◆ DATA IN THIS EXERCISE

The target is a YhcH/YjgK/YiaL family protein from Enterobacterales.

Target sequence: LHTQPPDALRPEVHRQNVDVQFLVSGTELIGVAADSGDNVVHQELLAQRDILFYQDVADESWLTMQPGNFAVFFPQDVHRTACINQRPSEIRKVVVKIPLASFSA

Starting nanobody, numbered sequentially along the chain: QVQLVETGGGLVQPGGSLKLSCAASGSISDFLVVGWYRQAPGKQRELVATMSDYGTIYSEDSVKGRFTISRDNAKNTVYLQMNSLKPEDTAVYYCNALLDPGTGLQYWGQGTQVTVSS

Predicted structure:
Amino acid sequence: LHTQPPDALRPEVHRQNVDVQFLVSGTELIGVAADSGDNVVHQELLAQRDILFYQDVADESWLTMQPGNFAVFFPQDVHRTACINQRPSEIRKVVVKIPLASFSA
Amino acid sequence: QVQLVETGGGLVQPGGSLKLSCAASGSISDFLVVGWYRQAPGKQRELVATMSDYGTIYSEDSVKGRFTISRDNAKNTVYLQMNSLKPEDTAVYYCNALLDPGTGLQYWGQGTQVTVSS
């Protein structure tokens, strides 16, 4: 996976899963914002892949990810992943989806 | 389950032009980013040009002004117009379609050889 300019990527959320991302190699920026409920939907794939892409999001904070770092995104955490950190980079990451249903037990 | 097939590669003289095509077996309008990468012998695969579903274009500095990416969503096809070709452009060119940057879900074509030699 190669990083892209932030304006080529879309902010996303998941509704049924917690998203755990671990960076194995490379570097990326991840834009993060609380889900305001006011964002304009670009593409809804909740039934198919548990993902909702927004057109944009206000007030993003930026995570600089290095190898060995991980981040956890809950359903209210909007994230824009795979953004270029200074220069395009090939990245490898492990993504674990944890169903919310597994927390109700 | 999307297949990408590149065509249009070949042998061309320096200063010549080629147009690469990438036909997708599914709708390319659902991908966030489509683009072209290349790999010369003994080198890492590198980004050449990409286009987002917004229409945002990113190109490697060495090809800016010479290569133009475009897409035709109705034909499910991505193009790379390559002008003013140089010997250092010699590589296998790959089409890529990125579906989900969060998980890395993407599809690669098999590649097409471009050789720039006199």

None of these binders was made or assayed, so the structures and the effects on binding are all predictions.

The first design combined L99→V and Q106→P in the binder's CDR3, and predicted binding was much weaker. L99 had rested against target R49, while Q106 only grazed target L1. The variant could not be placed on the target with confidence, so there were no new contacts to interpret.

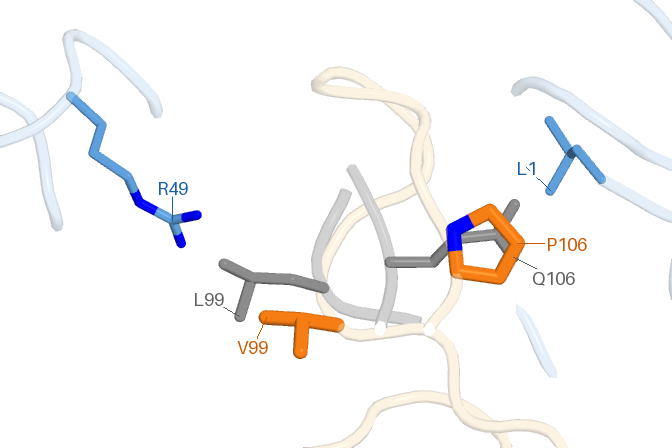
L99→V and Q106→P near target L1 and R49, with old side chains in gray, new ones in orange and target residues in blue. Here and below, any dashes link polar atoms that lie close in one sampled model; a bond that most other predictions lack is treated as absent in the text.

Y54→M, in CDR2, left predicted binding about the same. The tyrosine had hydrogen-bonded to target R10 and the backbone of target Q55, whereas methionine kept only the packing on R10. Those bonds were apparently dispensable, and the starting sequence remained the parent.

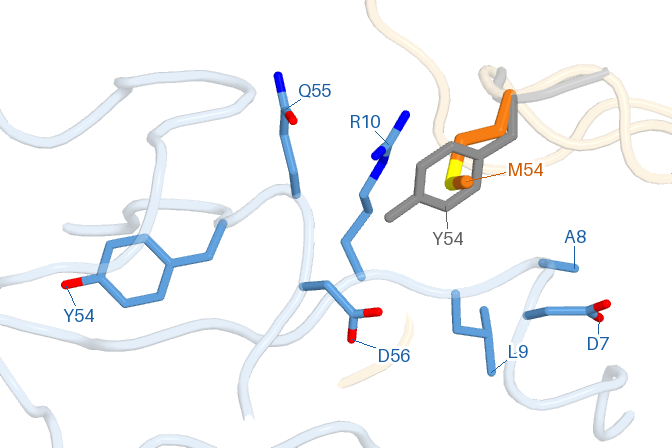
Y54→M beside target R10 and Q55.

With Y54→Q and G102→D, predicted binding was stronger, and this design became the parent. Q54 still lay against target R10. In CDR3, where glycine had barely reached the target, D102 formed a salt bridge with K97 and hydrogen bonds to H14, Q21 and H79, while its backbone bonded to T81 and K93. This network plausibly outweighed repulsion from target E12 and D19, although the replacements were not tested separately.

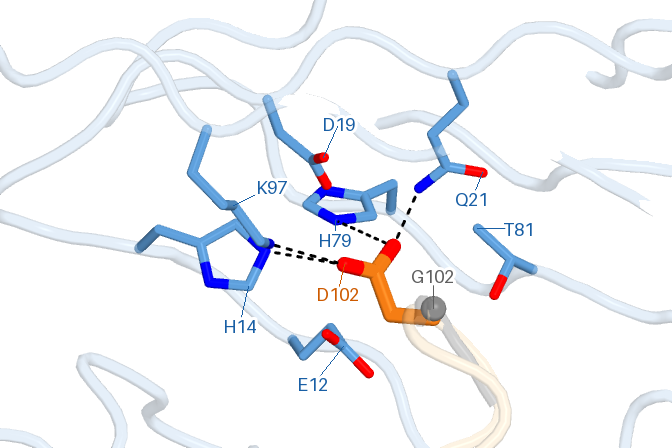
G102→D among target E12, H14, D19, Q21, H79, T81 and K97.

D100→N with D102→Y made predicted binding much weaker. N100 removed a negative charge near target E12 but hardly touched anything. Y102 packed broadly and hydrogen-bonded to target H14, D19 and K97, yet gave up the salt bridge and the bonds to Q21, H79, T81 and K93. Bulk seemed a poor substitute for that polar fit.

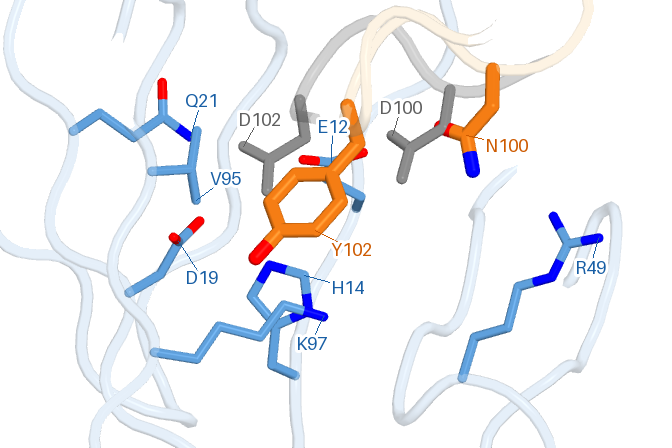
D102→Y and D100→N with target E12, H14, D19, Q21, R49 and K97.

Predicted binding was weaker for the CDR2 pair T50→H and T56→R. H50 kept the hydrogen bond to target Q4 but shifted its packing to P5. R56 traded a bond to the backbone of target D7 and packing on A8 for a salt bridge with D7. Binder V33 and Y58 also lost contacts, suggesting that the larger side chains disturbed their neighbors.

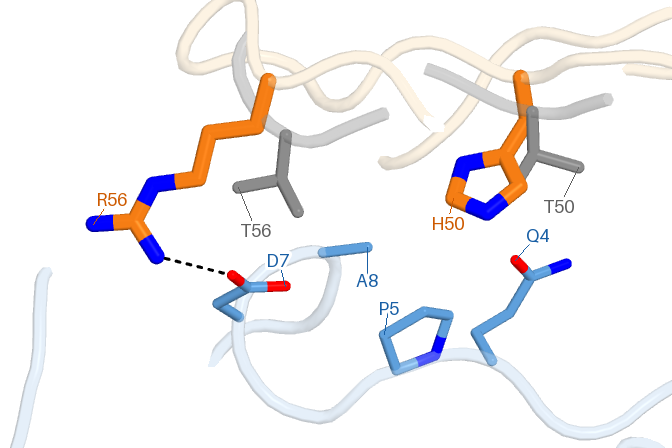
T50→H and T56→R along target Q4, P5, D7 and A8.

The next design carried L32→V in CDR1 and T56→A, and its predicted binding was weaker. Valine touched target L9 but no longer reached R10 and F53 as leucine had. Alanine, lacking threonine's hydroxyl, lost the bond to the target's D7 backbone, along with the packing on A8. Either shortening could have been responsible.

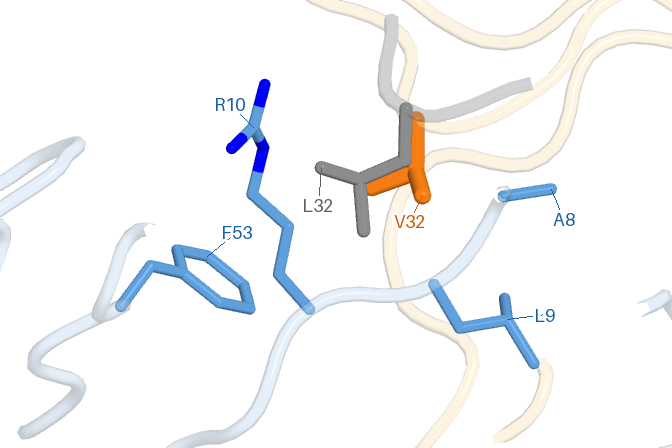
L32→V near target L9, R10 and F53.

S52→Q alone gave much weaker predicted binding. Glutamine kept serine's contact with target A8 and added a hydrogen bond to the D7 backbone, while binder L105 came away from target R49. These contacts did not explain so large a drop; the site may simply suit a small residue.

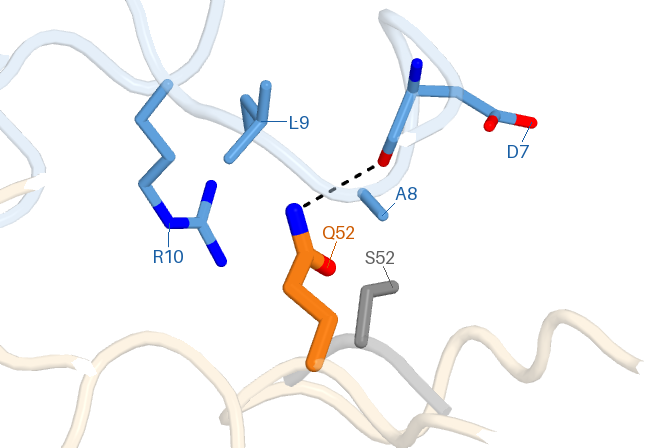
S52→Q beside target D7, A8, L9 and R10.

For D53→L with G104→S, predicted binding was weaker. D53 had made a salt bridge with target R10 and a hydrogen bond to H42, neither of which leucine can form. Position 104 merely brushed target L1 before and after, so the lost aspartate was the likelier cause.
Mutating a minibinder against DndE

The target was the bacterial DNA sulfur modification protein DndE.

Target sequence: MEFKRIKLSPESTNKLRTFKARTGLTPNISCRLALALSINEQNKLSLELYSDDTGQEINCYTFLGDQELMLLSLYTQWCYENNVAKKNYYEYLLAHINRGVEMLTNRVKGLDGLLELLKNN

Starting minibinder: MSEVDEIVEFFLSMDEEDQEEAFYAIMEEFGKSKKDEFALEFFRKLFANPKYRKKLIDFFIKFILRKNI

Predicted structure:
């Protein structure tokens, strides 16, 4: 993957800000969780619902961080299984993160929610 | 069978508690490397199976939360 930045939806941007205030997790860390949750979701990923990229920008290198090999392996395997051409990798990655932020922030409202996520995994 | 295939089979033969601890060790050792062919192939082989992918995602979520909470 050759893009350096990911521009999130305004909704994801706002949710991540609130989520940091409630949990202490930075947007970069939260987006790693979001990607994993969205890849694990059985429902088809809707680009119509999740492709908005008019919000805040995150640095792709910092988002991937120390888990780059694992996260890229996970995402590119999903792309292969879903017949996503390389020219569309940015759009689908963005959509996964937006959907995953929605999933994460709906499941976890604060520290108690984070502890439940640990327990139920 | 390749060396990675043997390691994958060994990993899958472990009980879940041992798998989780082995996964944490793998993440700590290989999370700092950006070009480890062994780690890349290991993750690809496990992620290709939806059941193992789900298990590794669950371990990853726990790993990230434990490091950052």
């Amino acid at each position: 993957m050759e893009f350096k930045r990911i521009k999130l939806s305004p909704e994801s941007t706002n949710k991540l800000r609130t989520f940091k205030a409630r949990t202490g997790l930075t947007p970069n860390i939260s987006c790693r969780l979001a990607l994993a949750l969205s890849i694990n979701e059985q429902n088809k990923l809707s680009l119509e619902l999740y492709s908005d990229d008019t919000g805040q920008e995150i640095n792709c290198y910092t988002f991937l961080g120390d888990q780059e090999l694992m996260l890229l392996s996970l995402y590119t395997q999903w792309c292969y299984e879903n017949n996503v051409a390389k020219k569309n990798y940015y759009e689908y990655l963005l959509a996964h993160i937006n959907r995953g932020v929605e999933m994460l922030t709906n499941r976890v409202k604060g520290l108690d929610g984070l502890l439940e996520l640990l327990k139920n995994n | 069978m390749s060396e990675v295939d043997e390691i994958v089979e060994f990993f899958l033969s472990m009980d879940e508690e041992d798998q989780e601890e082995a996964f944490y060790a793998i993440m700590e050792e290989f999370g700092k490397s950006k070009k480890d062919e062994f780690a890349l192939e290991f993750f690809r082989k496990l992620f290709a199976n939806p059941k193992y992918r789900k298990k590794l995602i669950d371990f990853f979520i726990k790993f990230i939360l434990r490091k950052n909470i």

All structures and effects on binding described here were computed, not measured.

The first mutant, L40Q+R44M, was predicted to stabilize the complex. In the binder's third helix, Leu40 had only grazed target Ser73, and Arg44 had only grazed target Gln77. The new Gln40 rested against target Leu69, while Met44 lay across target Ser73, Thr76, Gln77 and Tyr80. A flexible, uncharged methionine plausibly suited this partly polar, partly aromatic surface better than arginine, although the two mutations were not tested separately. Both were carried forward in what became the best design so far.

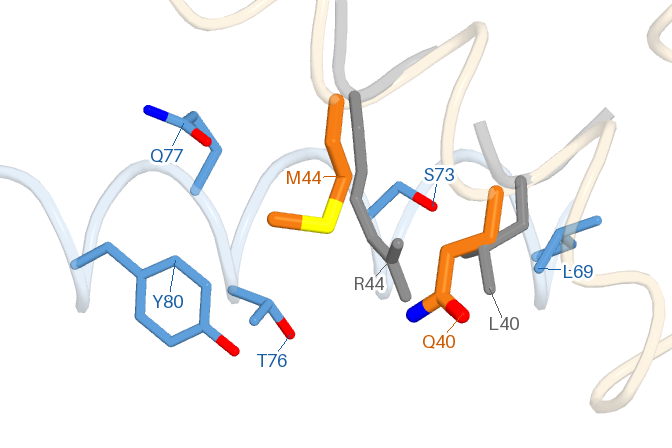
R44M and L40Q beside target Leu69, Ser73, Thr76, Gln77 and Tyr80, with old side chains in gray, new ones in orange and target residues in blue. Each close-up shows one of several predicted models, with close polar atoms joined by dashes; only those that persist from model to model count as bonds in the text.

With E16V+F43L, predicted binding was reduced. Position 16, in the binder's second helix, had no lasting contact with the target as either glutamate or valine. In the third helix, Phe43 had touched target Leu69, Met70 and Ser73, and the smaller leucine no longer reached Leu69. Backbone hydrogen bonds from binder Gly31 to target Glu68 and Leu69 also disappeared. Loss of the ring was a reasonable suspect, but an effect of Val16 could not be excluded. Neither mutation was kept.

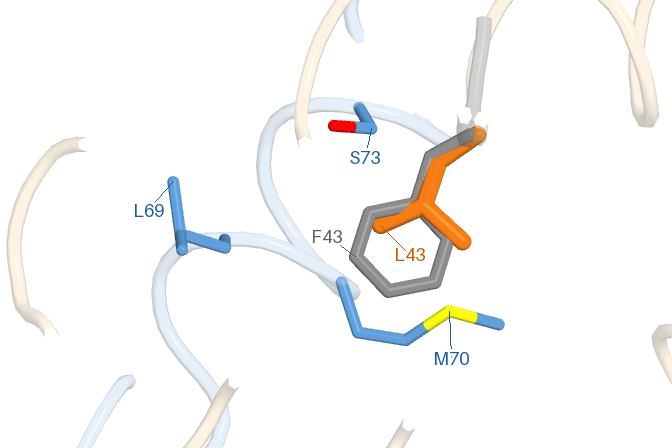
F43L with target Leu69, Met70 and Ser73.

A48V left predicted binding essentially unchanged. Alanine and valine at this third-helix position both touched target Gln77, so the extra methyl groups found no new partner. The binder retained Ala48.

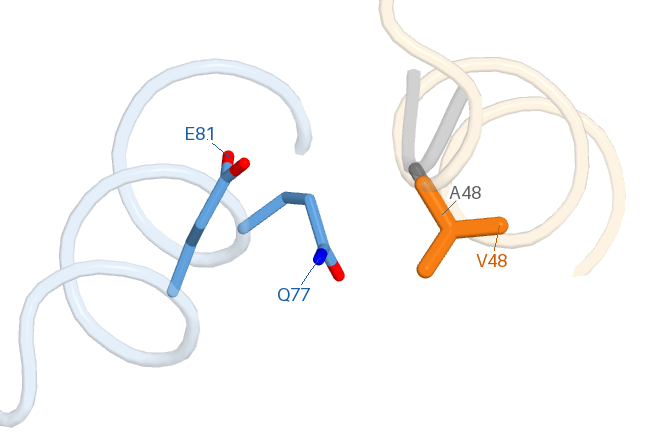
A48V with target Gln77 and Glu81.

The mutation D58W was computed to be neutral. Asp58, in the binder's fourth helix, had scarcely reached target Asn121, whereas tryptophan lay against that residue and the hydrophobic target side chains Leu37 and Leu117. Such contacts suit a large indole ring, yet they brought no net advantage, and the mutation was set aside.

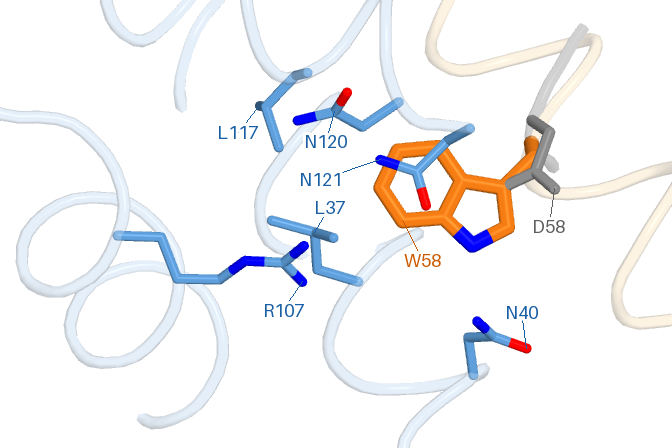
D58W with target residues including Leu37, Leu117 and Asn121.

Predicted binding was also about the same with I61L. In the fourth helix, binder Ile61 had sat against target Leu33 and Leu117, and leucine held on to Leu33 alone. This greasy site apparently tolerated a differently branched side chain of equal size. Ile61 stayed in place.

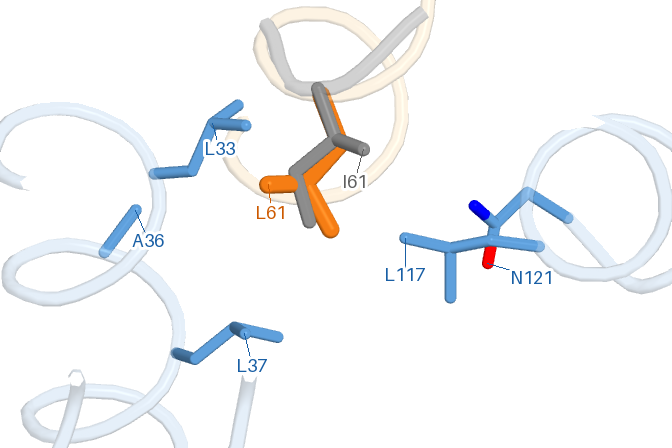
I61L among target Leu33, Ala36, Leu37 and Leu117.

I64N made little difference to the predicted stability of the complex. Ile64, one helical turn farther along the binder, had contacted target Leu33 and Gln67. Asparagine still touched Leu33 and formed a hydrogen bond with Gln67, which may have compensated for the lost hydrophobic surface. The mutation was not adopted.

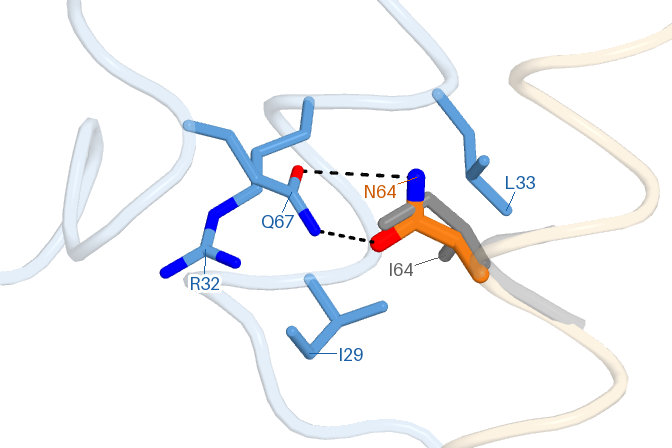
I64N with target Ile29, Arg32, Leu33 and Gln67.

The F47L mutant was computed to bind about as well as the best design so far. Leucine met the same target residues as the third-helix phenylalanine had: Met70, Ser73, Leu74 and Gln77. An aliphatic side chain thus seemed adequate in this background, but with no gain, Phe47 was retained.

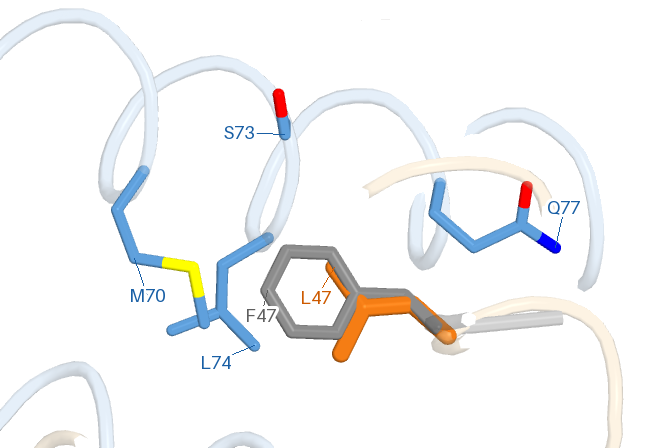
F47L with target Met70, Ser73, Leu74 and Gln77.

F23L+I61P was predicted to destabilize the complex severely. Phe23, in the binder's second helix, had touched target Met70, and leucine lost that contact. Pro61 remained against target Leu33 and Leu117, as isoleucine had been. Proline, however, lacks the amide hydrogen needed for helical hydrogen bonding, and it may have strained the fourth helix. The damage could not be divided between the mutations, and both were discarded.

◆ TASK DIRECTIONS
In the material above, how many lines include the word "site"? Answer with the number only.

◆ ANSWER TO THIS TASK
2